Dominique de Menil called The Menil Collection a present for the city that “adopted” her when she cut the ribbon at the opening ceremony in June of 1984. In her speech, she thanked everyone that had taken the amazing journey with her – the incredible people in Houston, all of her French family, the members of her family who were there with her that day, all of the curators and staff of the museum, and the famed architect who had brought the entire thing together, Mr. Renzo Piano.
She also gave credit to her late spouse, John, without whom she’d have never opened her eyes to all that art offers. And finally, without artists, she said, there would be no art, and went on to thank all artists everywhere throughout all times.
John and Domenique de Menil believed in not just art, but in the spiritual prowess that lies inherently within all art. Because of this grand belief, together they built what has dared been called the best personal collection of art in modern times. This collection continues to grow, and is housed inside a modern architectural landmark. It is a treasure locally, and a destination that people seek from around the world.

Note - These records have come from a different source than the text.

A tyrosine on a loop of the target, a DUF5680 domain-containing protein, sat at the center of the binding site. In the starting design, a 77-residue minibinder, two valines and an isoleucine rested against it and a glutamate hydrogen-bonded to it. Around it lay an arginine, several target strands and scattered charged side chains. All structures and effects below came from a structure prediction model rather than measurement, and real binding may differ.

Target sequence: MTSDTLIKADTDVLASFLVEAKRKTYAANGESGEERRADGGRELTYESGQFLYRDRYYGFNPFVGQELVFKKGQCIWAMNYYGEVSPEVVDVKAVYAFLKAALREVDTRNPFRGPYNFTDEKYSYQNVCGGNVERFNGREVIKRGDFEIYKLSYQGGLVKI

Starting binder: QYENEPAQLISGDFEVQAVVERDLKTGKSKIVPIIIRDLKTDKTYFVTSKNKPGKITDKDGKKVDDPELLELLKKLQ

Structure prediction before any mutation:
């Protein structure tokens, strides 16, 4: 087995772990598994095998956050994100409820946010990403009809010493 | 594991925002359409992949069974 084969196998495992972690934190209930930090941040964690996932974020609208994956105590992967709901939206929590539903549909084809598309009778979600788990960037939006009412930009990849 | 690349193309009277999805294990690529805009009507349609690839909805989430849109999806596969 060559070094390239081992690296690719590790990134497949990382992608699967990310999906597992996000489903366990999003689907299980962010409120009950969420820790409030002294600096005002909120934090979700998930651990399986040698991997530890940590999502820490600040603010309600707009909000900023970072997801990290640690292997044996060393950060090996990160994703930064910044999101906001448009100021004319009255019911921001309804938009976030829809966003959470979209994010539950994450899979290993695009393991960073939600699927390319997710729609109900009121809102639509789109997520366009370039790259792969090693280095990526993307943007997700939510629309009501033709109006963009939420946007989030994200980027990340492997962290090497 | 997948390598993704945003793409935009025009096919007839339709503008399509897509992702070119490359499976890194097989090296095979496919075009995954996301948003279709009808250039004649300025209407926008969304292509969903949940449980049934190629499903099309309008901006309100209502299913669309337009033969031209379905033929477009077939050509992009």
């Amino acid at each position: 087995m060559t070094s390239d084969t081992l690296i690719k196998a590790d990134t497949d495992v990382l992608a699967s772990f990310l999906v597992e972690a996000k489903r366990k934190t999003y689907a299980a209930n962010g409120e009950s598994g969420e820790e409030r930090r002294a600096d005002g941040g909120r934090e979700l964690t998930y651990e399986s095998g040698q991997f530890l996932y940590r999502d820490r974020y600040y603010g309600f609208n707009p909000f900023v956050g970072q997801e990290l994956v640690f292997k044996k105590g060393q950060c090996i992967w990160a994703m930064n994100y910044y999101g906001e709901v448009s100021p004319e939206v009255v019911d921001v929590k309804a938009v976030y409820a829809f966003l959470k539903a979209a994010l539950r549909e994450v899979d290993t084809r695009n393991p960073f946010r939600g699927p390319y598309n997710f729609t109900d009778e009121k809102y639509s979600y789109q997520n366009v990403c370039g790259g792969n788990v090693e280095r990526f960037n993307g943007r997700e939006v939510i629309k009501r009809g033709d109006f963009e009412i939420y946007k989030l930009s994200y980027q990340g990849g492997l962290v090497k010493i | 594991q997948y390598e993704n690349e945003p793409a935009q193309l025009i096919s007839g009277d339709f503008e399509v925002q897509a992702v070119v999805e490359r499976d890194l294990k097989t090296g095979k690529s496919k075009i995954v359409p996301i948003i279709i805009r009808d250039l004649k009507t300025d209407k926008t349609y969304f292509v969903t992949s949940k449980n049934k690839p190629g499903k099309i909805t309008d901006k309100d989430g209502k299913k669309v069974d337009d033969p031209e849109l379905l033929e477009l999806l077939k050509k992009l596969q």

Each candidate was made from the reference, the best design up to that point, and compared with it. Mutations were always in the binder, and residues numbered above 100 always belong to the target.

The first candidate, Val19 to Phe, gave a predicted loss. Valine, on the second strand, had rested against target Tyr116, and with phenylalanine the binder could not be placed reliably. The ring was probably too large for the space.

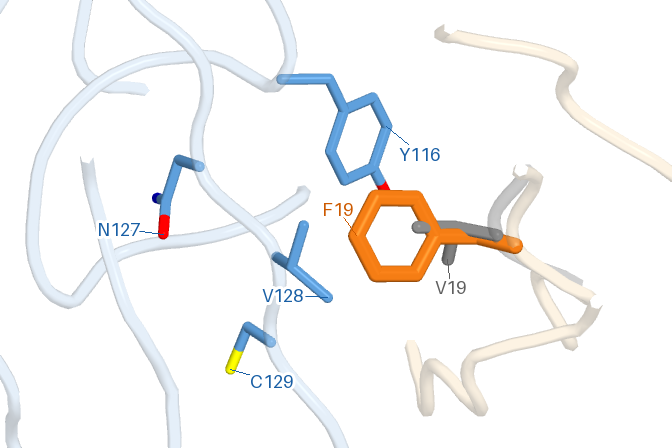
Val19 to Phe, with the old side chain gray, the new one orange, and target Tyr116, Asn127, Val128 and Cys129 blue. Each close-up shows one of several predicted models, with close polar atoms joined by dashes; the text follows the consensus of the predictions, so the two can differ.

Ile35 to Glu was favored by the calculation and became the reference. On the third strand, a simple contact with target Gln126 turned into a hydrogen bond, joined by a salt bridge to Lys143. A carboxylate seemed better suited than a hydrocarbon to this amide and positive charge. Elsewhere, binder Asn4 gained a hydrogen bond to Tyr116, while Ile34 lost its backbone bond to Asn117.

The de Menils believed that art was not only created in, but should also be experienced as a deeply personal affair. Dominique was known to say that it is as essential to human life as oxygen. Her husband shared this viewpoint. Their collection embodies this viewpoint.
Given this shared view of the arts, their lives were on quite different trajectories when they found each other one evening at a gala in Versailles in 1930.
Dominique was degreed from Sorbonne in both physics and math, while Jean (who became John once arriving in the states) was a simple nobleman hailing from a family whose lives were spent in the military. Dominique’s father, Conrad Schlumberger, was responsible for the invention of the device that would forever alter the exploration for petroleum.
Together, these two hearts from different worlds brought the world of art into sharp focus, and their legacy will continue to do so for many generations to come.